The process_button is then called.

This next section of code checks to see if the indexes of the two lists are the same. If they are then the cycle count will increment.

 
      for (int l = 0; l < 3; l++){
        digitalWrite(led_button[3][0], HIGH);
        delay(200);
        digitalWrite(led_button[3][0], LOW);
        delay(200);
      }

      Serial.print("\nFINAL SCORE >> " + String(correct_count)); delay(1000);
      exit(0);
    }

    correct_count++;

The top if statement checks to see if the player is worng as the cycle_count is less than the size_of_button. If they are wrong then the last LED (the red one) will flash 3 times (as indicated in the for loop). The Serial.print line then prints out the players final score and then stops the program.

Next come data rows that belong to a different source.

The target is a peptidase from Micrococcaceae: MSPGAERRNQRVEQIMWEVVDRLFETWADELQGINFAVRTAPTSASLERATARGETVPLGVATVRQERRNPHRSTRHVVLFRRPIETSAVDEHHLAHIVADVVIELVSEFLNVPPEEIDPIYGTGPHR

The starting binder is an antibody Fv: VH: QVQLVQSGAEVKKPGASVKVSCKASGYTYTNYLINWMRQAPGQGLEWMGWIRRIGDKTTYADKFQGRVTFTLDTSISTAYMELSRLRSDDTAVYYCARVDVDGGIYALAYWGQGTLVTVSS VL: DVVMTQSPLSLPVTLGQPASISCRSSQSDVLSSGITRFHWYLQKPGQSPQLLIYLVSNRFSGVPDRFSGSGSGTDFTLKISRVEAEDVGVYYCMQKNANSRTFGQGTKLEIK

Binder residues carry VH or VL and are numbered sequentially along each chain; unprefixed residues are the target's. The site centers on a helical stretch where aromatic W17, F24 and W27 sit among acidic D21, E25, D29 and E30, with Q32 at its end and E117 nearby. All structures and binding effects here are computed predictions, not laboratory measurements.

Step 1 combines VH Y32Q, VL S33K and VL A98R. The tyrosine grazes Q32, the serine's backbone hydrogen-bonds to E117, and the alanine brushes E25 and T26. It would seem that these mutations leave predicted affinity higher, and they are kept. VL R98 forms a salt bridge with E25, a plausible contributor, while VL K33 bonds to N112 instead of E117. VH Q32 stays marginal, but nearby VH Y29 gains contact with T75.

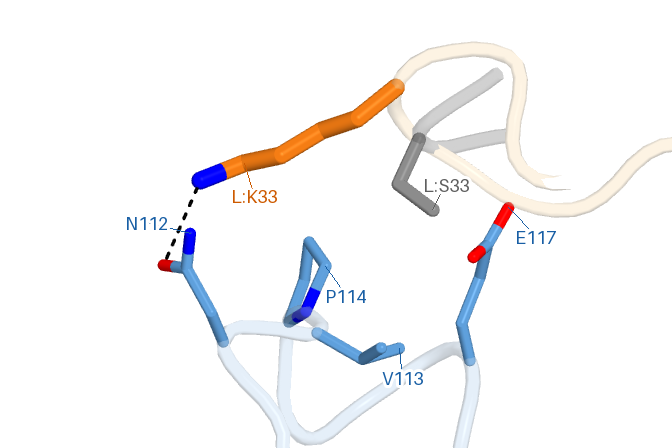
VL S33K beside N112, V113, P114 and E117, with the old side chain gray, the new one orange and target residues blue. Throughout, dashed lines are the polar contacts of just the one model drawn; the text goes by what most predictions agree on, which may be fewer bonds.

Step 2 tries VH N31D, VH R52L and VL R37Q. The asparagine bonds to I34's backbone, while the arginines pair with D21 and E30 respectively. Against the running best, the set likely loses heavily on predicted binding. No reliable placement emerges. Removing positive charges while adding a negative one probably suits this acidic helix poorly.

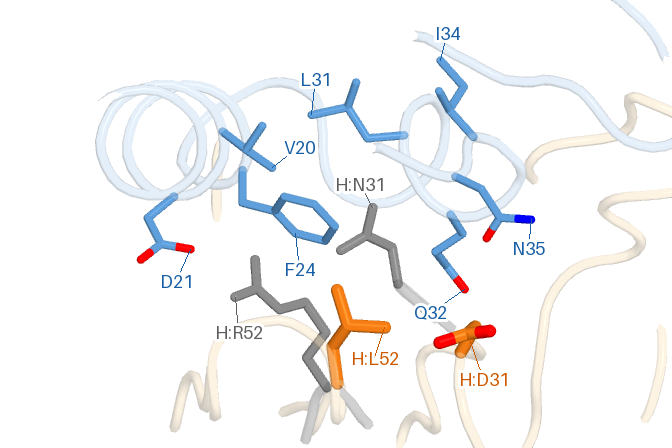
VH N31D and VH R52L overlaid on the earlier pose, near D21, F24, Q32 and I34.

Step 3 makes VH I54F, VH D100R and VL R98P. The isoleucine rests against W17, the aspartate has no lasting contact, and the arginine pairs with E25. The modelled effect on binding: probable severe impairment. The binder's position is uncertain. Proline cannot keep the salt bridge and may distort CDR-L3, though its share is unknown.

  for (int m = 0; m < size_of_led; m++){
    digitalWrite(led_button[m][0], HIGH);
  }

  Serial.print("CURRENT SCORE >> " + String(correct_count) + "\n"); delay(1000);

  for (int n = 0; n < size_of_led; n++){
    digitalWrite(led_button[n][0], LOW);
  }

This section works in a similar way to the last one exept this time the program is testing to see if the user was correct. If they are, then all of the LEDs will flash at the same time. The current score is displayed on the serial monitor in the same way as last time.

  if (correct_count > 1){
    if (flash_rate > 150 && (correct_count & 1) != 0){
      flash_rate -= 75;
    }
  }

  // RESET KEY VARIABLES //

  button_count -= button_count; cycle_count -= cycle_count; flash_count -= flash_count;

}

}

This last section decrements the flash rate by 75 milliseconds as long as the flash rate is above 150. the key variables are then reset for the next cycle of code.